Bulgarian weightlifter (born 1966)

Ivan Chakarov (Иван Чакъров), also known as "James Dean" of weightlifting, born 1966, is a Bulgarian world class weightlifter who won gold medals in the 91 kg class at the 1993 World Weightlifting Championships in Melbourne, Australia and in the 90 kg class at the 1991 European Weightlifting Championships in Władysławowo, Poland. He also competed in the men's middle heavyweight event at the 1992 Summer Olympics. Chakarov won European Cup with the team of Bulgaria in Angers 1988 and Sofia 1989. He began training in 1979 at the Chernomorets Burgas Club. His first coach is Konstantin Darov. Chakarov competed for Chernomorets until 1985. After that, until the end of his long and successful career, he competed only for CSKA Sofia. His personal coaches were Andon Nikolov, Rumen Alexandrov and Neno Terziyski.
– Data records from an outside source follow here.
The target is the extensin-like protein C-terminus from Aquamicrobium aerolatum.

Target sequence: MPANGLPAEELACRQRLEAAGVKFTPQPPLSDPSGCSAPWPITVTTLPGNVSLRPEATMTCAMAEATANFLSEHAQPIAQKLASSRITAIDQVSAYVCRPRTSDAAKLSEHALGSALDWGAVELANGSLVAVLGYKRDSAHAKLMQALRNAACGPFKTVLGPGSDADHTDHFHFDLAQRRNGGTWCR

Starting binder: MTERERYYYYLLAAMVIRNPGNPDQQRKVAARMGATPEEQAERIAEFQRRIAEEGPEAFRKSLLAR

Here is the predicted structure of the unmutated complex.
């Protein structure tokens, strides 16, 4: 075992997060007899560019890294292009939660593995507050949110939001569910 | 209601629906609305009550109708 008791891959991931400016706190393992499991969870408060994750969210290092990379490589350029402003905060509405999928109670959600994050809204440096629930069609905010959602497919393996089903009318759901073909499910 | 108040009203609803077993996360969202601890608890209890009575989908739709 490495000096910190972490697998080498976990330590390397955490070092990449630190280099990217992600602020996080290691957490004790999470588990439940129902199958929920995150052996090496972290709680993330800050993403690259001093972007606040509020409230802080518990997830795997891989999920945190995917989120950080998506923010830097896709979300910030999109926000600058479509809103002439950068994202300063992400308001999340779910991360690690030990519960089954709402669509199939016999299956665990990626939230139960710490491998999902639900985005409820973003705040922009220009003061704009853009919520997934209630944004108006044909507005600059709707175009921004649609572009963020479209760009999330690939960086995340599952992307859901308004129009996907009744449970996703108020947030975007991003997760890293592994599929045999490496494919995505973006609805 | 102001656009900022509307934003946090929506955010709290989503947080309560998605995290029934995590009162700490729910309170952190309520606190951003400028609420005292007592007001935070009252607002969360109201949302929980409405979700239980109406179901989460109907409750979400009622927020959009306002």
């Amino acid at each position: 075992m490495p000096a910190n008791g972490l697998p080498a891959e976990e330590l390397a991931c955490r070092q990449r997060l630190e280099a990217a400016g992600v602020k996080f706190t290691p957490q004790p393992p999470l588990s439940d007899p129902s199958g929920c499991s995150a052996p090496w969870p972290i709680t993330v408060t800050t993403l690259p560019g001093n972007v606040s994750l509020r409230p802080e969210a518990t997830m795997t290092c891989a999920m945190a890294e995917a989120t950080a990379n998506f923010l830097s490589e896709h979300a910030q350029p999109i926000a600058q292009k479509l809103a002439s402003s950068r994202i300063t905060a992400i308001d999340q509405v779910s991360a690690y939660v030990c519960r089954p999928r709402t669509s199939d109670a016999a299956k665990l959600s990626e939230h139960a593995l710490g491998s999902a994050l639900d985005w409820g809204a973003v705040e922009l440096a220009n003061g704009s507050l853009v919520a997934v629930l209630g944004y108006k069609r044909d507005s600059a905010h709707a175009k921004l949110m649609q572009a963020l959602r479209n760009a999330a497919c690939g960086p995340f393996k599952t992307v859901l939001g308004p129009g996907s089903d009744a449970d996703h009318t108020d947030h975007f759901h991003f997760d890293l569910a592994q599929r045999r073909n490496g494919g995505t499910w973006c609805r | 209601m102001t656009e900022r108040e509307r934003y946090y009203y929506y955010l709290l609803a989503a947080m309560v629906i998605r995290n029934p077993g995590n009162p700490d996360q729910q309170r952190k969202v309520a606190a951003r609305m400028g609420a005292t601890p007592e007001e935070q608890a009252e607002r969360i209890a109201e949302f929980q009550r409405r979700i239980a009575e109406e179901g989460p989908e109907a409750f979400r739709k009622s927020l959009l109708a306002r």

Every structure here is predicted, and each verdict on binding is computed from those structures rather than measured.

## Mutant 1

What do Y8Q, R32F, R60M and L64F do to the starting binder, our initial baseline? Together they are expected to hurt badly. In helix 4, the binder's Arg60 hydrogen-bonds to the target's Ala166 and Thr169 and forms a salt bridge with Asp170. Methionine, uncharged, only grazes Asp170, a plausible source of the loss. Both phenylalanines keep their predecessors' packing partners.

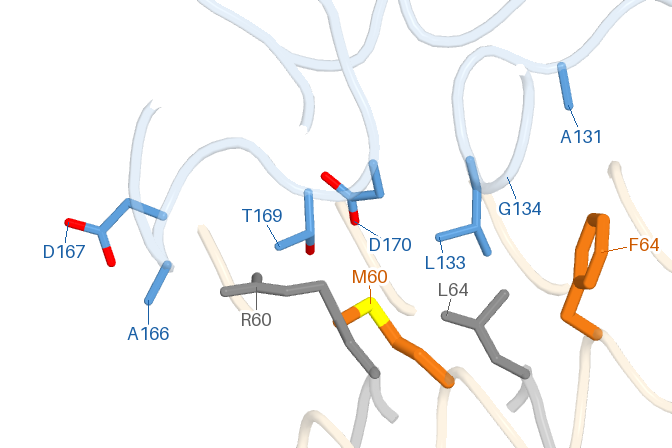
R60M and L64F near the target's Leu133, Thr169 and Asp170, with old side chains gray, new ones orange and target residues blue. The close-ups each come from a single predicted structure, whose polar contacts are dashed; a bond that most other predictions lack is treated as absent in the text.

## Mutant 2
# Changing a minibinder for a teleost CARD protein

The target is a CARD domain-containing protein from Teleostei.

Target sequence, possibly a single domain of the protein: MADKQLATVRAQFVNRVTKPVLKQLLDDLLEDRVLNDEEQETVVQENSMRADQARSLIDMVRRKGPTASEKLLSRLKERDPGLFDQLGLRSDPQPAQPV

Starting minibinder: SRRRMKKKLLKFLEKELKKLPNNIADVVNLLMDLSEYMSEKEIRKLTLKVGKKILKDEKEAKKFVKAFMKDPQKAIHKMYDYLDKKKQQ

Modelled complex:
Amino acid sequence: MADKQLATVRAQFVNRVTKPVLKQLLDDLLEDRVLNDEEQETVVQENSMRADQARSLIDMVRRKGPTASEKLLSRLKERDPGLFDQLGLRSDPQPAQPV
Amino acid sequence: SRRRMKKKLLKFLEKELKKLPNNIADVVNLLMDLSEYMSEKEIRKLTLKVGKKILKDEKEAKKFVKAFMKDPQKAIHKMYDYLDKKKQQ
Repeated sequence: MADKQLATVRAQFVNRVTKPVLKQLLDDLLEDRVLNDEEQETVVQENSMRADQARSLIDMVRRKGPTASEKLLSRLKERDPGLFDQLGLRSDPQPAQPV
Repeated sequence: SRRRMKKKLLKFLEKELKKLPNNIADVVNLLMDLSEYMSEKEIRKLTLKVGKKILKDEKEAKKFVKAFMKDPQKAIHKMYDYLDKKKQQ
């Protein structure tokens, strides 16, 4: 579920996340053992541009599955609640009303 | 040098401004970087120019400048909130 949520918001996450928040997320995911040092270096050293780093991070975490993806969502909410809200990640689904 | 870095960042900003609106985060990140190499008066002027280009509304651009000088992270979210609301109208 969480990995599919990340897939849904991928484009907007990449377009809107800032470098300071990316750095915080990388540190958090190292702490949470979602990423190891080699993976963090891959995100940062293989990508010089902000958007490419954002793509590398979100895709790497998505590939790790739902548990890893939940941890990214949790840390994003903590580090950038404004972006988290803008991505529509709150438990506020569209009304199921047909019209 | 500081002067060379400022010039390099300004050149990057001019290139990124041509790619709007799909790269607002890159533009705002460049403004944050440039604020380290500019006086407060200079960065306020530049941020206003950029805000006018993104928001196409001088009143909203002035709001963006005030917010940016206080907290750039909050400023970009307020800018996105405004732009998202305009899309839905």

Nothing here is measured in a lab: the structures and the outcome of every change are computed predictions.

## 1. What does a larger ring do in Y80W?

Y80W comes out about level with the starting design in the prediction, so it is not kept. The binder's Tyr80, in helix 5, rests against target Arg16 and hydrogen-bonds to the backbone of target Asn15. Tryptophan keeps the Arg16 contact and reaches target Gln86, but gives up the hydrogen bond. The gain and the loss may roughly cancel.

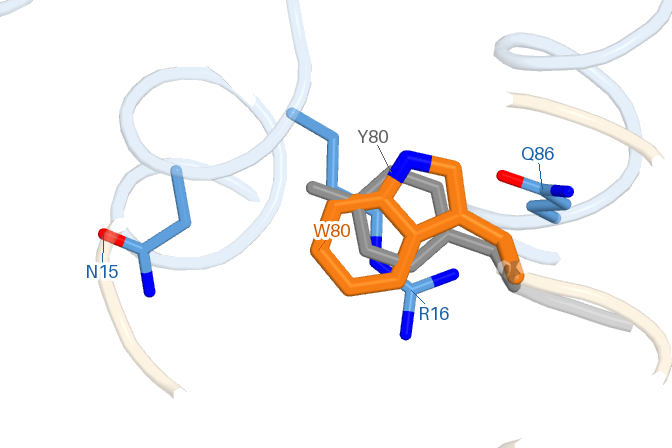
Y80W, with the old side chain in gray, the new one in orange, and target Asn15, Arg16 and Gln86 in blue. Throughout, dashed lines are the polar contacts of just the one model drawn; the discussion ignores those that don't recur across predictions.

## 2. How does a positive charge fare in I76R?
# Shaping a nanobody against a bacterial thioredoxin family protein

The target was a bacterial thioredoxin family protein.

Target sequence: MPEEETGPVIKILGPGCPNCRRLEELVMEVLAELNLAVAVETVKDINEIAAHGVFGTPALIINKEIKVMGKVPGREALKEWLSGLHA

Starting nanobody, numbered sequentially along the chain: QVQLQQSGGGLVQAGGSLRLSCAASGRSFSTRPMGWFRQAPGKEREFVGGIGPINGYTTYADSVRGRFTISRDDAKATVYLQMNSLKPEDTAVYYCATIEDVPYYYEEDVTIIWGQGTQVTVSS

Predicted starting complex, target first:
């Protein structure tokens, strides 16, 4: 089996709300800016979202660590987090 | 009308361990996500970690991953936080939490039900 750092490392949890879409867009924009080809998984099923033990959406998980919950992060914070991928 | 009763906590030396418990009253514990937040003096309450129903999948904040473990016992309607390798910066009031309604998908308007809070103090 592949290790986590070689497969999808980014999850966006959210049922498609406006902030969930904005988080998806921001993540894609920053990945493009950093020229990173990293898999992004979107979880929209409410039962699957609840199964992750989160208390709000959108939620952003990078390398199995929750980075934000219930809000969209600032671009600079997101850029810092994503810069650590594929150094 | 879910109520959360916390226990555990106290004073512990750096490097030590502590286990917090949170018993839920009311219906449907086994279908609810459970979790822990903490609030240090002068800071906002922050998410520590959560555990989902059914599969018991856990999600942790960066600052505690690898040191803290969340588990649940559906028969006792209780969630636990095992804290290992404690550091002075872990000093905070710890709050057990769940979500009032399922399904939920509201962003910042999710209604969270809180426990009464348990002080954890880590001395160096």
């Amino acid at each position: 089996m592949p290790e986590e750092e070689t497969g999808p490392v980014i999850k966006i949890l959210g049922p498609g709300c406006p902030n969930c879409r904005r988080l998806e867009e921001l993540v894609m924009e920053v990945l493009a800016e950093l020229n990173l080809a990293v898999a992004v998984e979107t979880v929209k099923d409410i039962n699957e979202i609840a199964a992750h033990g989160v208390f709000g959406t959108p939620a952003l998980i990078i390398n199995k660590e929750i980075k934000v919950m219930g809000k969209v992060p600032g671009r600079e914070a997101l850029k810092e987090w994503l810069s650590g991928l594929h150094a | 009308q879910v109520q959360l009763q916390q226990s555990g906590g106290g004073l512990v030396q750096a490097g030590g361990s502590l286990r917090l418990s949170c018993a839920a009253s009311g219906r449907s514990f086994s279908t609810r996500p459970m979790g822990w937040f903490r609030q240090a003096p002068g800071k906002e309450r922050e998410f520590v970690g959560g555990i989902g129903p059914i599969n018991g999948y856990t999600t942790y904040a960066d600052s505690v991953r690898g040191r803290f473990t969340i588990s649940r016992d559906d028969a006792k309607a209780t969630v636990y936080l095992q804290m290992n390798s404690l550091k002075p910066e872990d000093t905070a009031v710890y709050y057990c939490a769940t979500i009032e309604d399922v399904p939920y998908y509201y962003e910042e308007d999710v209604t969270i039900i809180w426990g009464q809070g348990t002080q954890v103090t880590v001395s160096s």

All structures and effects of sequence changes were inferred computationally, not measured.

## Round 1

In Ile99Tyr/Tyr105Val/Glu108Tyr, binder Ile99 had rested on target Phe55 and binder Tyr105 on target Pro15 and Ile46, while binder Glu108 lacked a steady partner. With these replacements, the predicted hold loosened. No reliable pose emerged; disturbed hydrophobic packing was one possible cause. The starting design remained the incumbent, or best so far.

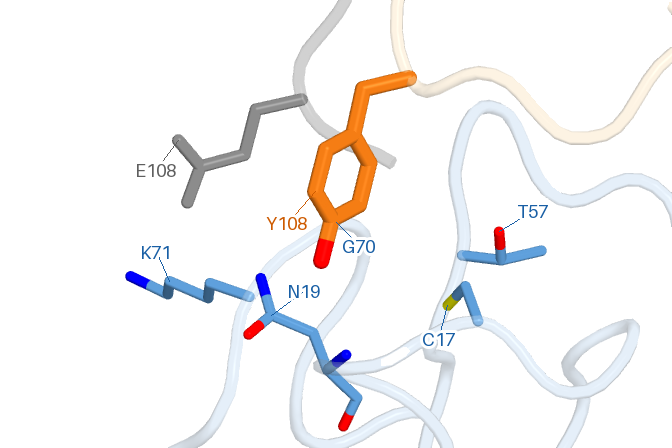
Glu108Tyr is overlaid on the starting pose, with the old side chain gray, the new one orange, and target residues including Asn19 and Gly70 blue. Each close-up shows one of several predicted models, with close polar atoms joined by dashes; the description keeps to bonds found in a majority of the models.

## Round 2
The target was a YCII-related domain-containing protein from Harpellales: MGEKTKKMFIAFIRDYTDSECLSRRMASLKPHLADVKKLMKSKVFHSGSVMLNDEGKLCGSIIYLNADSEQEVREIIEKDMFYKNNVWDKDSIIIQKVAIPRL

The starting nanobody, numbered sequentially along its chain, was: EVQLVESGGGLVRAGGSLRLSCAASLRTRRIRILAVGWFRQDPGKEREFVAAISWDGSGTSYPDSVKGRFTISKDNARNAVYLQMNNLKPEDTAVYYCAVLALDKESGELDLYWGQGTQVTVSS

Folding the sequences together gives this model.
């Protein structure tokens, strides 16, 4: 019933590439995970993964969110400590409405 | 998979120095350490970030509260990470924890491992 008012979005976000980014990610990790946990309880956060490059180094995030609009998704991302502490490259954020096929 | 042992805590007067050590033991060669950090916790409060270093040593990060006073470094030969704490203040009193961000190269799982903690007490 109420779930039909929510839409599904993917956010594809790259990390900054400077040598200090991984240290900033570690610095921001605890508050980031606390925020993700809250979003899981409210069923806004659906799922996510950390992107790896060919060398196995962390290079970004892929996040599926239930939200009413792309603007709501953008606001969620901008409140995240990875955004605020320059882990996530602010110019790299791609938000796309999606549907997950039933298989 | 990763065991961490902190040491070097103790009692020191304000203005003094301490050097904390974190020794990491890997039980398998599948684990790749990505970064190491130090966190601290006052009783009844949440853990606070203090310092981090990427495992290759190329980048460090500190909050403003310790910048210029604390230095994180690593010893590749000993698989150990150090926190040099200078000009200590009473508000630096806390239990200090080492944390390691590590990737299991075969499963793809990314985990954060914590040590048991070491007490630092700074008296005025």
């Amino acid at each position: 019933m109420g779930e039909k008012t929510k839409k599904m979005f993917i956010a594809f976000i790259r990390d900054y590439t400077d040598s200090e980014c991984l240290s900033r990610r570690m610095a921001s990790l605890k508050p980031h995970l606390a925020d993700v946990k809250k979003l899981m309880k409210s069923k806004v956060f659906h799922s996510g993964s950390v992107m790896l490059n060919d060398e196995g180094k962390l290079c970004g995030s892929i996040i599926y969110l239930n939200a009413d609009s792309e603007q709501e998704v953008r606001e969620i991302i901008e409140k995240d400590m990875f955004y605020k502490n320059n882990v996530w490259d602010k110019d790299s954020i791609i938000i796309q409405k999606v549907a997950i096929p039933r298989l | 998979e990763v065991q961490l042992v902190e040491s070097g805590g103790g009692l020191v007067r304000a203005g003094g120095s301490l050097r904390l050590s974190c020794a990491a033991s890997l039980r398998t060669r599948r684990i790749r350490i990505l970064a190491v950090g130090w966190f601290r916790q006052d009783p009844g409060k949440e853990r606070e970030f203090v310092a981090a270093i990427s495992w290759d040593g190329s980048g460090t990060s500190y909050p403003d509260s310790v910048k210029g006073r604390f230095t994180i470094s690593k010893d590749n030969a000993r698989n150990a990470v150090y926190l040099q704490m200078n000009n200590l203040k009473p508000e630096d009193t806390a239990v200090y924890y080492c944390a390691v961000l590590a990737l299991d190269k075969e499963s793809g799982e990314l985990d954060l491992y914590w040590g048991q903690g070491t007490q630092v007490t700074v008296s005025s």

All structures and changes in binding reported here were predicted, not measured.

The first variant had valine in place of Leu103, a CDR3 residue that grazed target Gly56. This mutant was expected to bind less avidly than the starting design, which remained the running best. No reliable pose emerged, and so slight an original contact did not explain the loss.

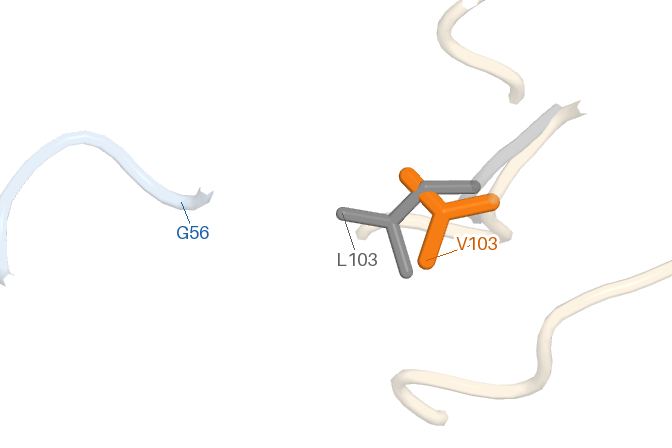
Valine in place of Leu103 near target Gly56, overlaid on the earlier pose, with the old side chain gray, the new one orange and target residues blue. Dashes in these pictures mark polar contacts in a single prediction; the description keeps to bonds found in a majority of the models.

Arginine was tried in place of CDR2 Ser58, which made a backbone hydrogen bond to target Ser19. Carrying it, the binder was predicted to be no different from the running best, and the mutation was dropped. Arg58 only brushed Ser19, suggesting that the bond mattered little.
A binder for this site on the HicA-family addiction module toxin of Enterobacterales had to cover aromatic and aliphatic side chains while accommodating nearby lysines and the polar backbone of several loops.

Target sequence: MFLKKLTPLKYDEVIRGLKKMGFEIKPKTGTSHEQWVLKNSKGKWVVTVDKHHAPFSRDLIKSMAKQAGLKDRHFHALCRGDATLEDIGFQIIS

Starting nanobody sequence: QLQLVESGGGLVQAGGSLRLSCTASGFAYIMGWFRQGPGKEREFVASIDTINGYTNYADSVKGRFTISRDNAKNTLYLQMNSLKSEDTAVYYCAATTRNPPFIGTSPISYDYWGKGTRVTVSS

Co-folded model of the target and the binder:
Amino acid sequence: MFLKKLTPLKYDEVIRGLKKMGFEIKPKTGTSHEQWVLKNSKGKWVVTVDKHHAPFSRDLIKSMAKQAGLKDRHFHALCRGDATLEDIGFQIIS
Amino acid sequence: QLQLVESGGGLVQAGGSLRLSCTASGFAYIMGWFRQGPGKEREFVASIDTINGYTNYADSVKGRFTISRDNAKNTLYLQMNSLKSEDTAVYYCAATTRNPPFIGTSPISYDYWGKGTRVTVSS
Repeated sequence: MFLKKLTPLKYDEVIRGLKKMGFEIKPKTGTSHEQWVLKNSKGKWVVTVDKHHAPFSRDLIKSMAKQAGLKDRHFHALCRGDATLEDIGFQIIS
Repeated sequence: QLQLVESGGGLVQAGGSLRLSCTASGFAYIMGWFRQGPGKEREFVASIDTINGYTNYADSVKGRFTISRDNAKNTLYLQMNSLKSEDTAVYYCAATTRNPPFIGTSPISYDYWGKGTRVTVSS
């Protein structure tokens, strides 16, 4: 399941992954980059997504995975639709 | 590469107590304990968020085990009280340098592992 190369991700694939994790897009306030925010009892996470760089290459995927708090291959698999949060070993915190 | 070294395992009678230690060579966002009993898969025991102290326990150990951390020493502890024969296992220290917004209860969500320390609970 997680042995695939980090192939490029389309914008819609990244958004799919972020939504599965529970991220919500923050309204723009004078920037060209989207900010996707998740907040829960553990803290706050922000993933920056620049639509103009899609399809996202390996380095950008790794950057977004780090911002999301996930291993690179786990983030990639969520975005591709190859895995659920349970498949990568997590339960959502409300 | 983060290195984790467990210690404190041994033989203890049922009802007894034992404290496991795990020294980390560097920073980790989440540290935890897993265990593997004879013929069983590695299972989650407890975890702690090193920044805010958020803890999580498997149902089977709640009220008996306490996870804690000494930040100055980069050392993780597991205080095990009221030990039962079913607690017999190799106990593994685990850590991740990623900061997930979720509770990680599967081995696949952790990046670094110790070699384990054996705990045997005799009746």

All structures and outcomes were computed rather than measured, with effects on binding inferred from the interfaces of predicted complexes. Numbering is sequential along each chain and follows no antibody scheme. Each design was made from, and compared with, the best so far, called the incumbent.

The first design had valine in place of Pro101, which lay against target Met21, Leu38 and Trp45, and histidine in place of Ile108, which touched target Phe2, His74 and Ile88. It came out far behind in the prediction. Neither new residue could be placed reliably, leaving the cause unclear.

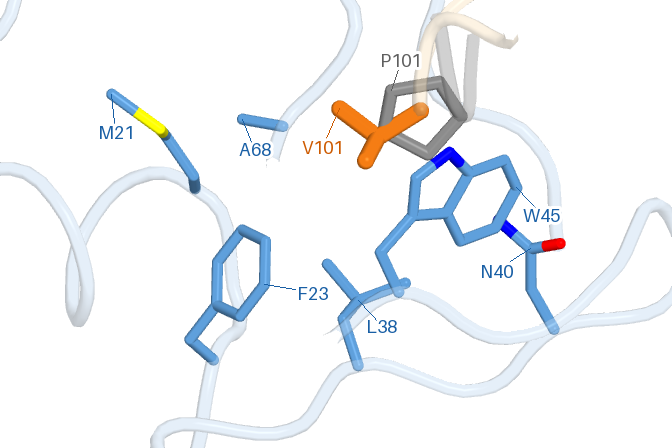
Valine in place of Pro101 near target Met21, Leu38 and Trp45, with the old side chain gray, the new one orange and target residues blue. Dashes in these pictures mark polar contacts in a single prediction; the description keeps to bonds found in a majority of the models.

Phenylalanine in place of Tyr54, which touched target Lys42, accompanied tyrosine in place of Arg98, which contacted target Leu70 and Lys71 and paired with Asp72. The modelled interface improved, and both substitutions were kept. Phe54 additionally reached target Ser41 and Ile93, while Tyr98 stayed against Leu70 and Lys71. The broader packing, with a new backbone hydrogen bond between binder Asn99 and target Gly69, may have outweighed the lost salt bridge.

Chakarov has set two world records.

==Personal Bests==

===Weightlifting===
- Snatch: 187.5 kg
- Clean and Jerk: 230 kg
- Best Total: 417.5 kg (480 sinclair) (About the 10th best weightlifter ever)

===Other exercises===
- Power Clean: 180.0 kg X2 (Strict), 200 kg (some depth)
- Back Squat: 1RM: 330.0 kg (Some sources say 350 kg, though it is likely to be inaccurate, a 335 kg value is more likely provided from other sources, but he definitely squatted 330 in the back squat). 3RM: 285 kg
- Front Squat: 280.0 kg
- Clean: 230.0 kg (Accomplished twice at the 1987 world weightlifting championships)
- Military Press: 120.0 kg
- Bench Press: 150.0 kg
- Clean Pull: 290.0 kg
- Power Snatch (above Parallel) : 150.0 kg
- Snatch Pull: 250.0 kg
- Deadlift: 310.0 kg

==No-No-No Squats==
Chakarov was exceptional in the Back Squat, and squatted 270 kg (595.25 lbs) for 3 deep repetitions at the 1993 World Weightlifting Championships. This feat became well known as the "No-No-No" squat, as Chakarov did not use a lifting belt, knee wraps, or spotters for this attempt.